Vereint in der EU-Skepsis
Bannon erzählt dem US-Magazin The Daily Beast, das zuerst über seine Europa-Pläne berichtete, er sei schockiert gewesen, wie wenig die nationalen Parteien Europas zusammenarbeiten. Obwohl sie doch eigentlich alle dasselbe Ziel hätten: Mehr Nationalstaat, weniger EU. Vereint im Interesse, die Europäische Union zu schwächen, auch wenn sie sonst teilweise sehr divergierende Interessen haben. Als führende Köpfe einer solchen multinationalen nationalistischen Bewegung sieht er Marine Le Pen und seinen Vertrauten Nigel Farage.
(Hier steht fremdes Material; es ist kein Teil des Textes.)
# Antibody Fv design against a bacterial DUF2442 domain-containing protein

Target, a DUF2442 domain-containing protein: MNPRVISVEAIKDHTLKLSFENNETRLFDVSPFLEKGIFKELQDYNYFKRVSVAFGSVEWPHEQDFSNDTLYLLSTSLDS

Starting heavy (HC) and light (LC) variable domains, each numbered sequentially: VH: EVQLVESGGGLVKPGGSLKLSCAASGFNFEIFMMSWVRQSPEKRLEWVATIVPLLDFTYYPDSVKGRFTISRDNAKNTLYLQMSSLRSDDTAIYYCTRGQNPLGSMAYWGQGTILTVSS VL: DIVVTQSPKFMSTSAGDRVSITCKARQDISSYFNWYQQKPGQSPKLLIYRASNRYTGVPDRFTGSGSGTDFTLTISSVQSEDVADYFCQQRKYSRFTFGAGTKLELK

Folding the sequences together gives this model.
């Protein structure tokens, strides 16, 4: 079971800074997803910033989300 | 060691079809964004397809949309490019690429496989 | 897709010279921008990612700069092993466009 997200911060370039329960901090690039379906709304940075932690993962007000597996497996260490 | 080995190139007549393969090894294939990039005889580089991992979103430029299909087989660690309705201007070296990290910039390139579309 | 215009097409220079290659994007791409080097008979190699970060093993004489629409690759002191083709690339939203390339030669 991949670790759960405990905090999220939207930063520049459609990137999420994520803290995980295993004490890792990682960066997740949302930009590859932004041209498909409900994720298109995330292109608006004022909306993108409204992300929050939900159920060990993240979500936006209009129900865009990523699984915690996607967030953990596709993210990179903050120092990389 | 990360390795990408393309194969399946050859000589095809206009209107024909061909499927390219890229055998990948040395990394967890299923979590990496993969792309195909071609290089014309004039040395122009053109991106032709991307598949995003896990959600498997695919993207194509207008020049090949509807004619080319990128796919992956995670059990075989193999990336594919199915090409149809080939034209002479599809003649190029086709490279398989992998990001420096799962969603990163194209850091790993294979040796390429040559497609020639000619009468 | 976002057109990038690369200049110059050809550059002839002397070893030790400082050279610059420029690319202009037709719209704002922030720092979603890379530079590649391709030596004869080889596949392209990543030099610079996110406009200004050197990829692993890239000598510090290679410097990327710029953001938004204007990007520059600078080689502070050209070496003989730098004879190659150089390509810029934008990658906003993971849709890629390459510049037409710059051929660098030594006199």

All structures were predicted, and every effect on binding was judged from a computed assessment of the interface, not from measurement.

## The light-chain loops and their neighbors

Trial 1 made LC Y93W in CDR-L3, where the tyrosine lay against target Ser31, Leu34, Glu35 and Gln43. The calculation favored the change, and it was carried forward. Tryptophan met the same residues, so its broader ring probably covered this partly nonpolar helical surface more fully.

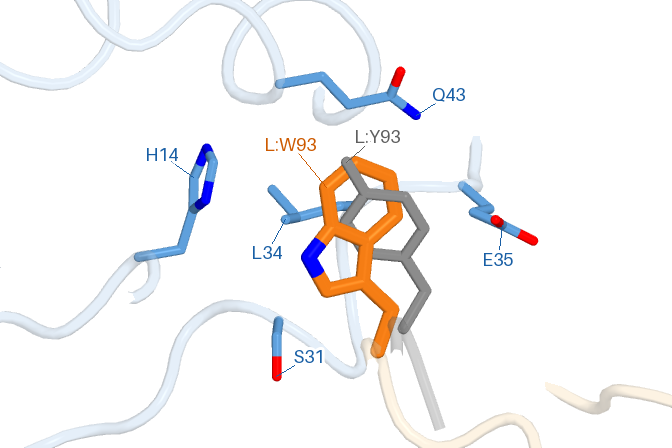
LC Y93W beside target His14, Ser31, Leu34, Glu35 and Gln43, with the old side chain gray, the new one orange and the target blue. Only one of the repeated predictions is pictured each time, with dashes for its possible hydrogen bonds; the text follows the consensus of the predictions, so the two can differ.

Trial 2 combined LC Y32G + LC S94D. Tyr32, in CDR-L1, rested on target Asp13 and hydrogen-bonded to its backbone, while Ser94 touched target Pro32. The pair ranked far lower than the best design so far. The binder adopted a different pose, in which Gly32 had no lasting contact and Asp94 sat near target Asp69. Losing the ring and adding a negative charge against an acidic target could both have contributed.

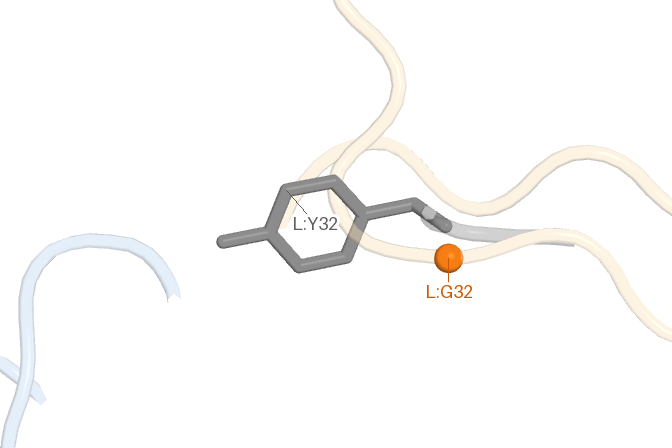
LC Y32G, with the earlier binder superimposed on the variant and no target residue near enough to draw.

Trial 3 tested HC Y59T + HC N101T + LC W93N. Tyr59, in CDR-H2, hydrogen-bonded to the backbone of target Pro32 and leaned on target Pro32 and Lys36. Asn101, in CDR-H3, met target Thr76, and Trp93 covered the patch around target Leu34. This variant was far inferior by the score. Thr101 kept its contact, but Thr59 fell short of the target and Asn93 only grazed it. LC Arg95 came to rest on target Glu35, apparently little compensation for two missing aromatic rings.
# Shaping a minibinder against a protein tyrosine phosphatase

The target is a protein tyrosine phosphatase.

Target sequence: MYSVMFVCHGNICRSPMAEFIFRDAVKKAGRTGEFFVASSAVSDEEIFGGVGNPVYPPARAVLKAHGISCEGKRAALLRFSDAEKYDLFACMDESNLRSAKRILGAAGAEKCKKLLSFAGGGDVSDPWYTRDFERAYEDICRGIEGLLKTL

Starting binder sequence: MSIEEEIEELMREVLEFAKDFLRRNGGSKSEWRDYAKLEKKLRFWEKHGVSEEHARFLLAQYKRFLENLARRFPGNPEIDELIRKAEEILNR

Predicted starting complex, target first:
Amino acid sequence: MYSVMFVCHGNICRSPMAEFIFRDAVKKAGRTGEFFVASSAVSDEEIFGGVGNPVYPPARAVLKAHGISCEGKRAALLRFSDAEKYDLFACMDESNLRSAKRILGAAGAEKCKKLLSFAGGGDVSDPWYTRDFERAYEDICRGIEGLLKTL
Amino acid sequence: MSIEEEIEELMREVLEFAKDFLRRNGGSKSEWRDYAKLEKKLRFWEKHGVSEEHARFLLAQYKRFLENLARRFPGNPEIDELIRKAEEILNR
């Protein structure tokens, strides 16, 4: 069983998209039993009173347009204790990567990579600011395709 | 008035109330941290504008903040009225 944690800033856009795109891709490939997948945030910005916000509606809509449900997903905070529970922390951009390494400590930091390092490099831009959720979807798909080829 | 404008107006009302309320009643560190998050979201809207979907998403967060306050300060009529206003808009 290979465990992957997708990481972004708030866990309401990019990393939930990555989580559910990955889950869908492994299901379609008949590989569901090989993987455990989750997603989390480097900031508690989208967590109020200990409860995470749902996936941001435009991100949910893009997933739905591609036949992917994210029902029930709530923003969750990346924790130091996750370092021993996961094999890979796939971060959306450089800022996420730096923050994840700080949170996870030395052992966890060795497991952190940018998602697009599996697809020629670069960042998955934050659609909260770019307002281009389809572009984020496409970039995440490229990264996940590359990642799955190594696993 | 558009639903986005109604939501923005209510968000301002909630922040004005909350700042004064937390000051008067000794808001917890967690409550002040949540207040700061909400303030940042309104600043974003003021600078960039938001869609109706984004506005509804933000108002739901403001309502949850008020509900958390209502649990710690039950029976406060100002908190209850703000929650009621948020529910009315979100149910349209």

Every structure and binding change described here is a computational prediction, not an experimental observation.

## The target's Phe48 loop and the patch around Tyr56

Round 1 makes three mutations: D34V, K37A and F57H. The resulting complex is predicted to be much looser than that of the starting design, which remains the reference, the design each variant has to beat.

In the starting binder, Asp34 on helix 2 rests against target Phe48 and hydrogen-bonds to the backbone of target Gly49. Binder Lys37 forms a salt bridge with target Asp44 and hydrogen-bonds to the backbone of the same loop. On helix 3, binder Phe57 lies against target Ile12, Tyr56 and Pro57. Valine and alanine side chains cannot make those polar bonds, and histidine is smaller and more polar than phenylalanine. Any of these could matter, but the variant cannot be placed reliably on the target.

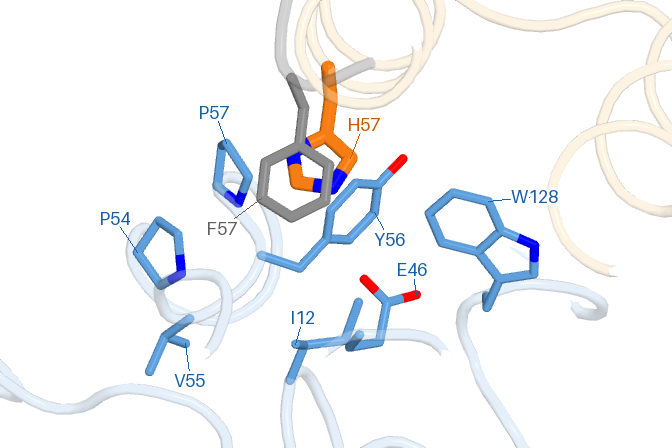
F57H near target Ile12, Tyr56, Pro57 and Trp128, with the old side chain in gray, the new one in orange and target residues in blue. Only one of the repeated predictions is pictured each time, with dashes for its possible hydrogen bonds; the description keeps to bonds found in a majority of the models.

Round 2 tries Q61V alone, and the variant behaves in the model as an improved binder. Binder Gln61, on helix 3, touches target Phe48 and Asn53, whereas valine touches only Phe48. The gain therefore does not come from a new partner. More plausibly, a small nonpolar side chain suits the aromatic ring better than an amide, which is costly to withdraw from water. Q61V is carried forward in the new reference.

Aktuell gibt es zwei rechte und EU-kritische Fraktionen im EU-Parlament: „Europa der Nationen und der Freiheit“ mit 35 Abgeordneten, neben jenen der FPÖ unter anderem auch jene des belgischen Vlaams Belang und des ehemaligen französischen Front National. Und „Europa der Freiheit und der direkten Demokratie“, dem 43 Mitglieder von unter anderem der AfD und der britischen UKIP unter dem der Führung von Nigel Farage angehören. Insgesamt hat das EU-Parlament 751 Mitglieder.
Von dorthin zu einem Drittel der Abgeordneten ist es ein weiter Weg, auch wenn davon auszugehen ist, dass die Rechtspopulisten bei den Wahlen im kommenden Frühjahr zulegen werden. Aber ob das Bannons Verdienst sein wird oder ob er einfach nach Europa geht, weil er in den USA gescheitert ist, werden erst die kommenden Monate zeigen.